[Data items]
((

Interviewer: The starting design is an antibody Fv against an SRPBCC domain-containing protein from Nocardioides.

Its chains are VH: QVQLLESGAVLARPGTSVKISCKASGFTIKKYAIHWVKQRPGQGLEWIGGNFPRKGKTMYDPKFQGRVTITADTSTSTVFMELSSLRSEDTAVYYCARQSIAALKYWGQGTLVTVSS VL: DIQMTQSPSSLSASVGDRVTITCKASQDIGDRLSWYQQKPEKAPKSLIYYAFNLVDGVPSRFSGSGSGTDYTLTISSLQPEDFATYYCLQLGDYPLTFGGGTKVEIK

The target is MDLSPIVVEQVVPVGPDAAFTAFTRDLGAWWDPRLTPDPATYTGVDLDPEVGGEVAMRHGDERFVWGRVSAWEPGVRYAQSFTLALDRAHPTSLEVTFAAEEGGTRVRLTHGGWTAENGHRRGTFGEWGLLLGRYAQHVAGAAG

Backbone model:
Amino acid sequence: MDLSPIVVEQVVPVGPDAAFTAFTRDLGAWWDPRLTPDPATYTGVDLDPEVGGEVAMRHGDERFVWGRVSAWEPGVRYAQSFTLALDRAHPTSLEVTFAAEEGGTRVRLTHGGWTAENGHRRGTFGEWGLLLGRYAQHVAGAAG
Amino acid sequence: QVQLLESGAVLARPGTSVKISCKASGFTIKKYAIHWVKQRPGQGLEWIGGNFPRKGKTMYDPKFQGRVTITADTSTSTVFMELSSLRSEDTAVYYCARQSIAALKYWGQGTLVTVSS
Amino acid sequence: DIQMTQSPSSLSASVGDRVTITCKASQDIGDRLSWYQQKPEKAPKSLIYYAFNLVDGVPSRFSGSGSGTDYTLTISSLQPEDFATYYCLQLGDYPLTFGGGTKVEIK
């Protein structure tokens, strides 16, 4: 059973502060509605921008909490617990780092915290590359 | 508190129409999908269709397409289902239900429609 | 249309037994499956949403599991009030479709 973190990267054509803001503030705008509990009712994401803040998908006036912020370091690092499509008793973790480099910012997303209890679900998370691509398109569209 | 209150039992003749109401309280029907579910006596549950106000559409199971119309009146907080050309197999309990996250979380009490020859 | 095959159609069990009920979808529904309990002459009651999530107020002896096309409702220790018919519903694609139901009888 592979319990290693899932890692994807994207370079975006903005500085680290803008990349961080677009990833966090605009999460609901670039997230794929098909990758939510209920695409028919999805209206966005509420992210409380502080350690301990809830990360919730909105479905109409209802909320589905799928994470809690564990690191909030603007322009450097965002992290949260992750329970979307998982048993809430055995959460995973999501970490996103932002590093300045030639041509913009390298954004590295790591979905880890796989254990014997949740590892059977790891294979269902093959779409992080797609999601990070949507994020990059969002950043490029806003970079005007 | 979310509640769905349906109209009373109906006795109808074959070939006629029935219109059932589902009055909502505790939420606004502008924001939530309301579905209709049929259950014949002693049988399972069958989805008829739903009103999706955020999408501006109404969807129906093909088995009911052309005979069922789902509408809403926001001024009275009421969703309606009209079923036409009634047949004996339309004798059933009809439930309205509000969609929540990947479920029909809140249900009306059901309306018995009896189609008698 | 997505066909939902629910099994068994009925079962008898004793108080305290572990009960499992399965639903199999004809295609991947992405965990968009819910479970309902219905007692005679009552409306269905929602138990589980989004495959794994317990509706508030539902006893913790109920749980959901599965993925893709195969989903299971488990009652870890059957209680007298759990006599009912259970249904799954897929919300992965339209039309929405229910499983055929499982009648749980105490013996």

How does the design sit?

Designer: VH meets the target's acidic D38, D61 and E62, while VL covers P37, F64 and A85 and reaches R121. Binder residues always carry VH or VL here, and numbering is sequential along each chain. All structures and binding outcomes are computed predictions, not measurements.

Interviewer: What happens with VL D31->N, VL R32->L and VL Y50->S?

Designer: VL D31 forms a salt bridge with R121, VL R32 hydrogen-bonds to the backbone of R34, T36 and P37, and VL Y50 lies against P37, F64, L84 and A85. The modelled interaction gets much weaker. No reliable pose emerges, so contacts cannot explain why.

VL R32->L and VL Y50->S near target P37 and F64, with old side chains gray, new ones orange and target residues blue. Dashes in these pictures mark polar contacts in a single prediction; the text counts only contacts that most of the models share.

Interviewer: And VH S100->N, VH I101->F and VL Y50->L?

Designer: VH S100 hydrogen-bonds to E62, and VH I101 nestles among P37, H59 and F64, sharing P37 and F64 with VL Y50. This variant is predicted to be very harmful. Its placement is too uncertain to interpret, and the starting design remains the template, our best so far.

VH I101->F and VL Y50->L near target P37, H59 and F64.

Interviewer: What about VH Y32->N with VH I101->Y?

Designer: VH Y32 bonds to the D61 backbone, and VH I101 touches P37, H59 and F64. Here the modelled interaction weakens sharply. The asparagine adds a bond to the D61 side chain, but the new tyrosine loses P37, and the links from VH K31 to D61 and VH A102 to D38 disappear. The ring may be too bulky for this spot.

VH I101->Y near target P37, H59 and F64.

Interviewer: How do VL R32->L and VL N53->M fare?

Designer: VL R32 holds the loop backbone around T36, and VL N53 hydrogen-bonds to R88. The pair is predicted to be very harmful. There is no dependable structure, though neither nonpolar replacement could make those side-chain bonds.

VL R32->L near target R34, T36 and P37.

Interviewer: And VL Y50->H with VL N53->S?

))

» **WHAT THE EXERCISE ASKS**: Word for word, return the entire set of entries.

» **TASK RESULT**:
Interviewer: The starting design is an antibody Fv against an SRPBCC domain-containing protein from Nocardioides.

Its chains are VH: QVQLLESGAVLARPGTSVKISCKASGFTIKKYAIHWVKQRPGQGLEWIGGNFPRKGKTMYDPKFQGRVTITADTSTSTVFMELSSLRSEDTAVYYCARQSIAALKYWGQGTLVTVSS VL: DIQMTQSPSSLSASVGDRVTITCKASQDIGDRLSWYQQKPEKAPKSLIYYAFNLVDGVPSRFSGSGSGTDYTLTISSLQPEDFATYYCLQLGDYPLTFGGGTKVEIK

The target is MDLSPIVVEQVVPVGPDAAFTAFTRDLGAWWDPRLTPDPATYTGVDLDPEVGGEVAMRHGDERFVWGRVSAWEPGVRYAQSFTLALDRAHPTSLEVTFAAEEGGTRVRLTHGGWTAENGHRRGTFGEWGLLLGRYAQHVAGAAG

Backbone model:
Amino acid sequence: MDLSPIVVEQVVPVGPDAAFTAFTRDLGAWWDPRLTPDPATYTGVDLDPEVGGEVAMRHGDERFVWGRVSAWEPGVRYAQSFTLALDRAHPTSLEVTFAAEEGGTRVRLTHGGWTAENGHRRGTFGEWGLLLGRYAQHVAGAAG
Amino acid sequence: QVQLLESGAVLARPGTSVKISCKASGFTIKKYAIHWVKQRPGQGLEWIGGNFPRKGKTMYDPKFQGRVTITADTSTSTVFMELSSLRSEDTAVYYCARQSIAALKYWGQGTLVTVSS
Amino acid sequence: DIQMTQSPSSLSASVGDRVTITCKASQDIGDRLSWYQQKPEKAPKSLIYYAFNLVDGVPSRFSGSGSGTDYTLTISSLQPEDFATYYCLQLGDYPLTFGGGTKVEIK
């Protein structure tokens, strides 16, 4: 059973502060509605921008909490617990780092915290590359 | 508190129409999908269709397409289902239900429609 | 249309037994499956949403599991009030479709 973190990267054509803001503030705008509990009712994401803040998908006036912020370091690092499509008793973790480099910012997303209890679900998370691509398109569209 | 209150039992003749109401309280029907579910006596549950106000559409199971119309009146907080050309197999309990996250979380009490020859 | 095959159609069990009920979808529904309990002459009651999530107020002896096309409702220790018919519903694609139901009888 592979319990290693899932890692994807994207370079975006903005500085680290803008990349961080677009990833966090605009999460609901670039997230794929098909990758939510209920695409028919999805209206966005509420992210409380502080350690301990809830990360919730909105479905109409209802909320589905799928994470809690564990690191909030603007322009450097965002992290949260992750329970979307998982048993809430055995959460995973999501970490996103932002590093300045030639041509913009390298954004590295790591979905880890796989254990014997949740590892059977790891294979269902093959779409992080797609999601990070949507994020990059969002950043490029806003970079005007 | 979310509640769905349906109209009373109906006795109808074959070939006629029935219109059932589902009055909502505790939420606004502008924001939530309301579905209709049929259950014949002693049988399972069958989805008829739903009103999706955020999408501006109404969807129906093909088995009911052309005979069922789902509408809403926001001024009275009421969703309606009209079923036409009634047949004996339309004798059933009809439930309205509000969609929540990947479920029909809140249900009306059901309306018995009896189609008698 | 997505066909939902629910099994068994009925079962008898004793108080305290572990009960499992399965639903199999004809295609991947992405965990968009819910479970309902219905007692005679009552409306269905929602138990589980989004495959794994317990509706508030539902006893913790109920749980959901599965993925893709195969989903299971488990009652870890059957209680007298759990006599009912259970249904799954897929919300992965339209039309929405229910499983055929499982009648749980105490013996």

How does the design sit?

Designer: VH meets the target's acidic D38, D61 and E62, while VL covers P37, F64 and A85 and reaches R121. Binder residues always carry VH or VL here, and numbering is sequential along each chain. All structures and binding outcomes are computed predictions, not measurements.

Interviewer: What happens with VL D31->N, VL R32->L and VL Y50->S?

Designer: VL D31 forms a salt bridge with R121, VL R32 hydrogen-bonds to the backbone of R34, T36 and P37, and VL Y50 lies against P37, F64, L84 and A85. The modelled interaction gets much weaker. No reliable pose emerges, so contacts cannot explain why.

VL R32->L and VL Y50->S near target P37 and F64, with old side chains gray, new ones orange and target residues blue. Dashes in these pictures mark polar contacts in a single prediction; the text counts only contacts that most of the models share.

Interviewer: And VH S100->N, VH I101->F and VL Y50->L?

Designer: VH S100 hydrogen-bonds to E62, and VH I101 nestles among P37, H59 and F64, sharing P37 and F64 with VL Y50. This variant is predicted to be very harmful. Its placement is too uncertain to interpret, and the starting design remains the template, our best so far.

VH I101->F and VL Y50->L near target P37, H59 and F64.

Interviewer: What about VH Y32->N with VH I101->Y?

Designer: VH Y32 bonds to the D61 backbone, and VH I101 touches P37, H59 and F64. Here the modelled interaction weakens sharply. The asparagine adds a bond to the D61 side chain, but the new tyrosine loses P37, and the links from VH K31 to D61 and VH A102 to D38 disappear. The ring may be too bulky for this spot.

VH I101->Y near target P37, H59 and F64.

Interviewer: How do VL R32->L and VL N53->M fare?

Designer: VL R32 holds the loop backbone around T36, and VL N53 hydrogen-bonds to R88. The pair is predicted to be very harmful. There is no dependable structure, though neither nonpolar replacement could make those side-chain bonds.

VL R32->L near target R34, T36 and P37.

Interviewer: And VL Y50->H with VL N53->S?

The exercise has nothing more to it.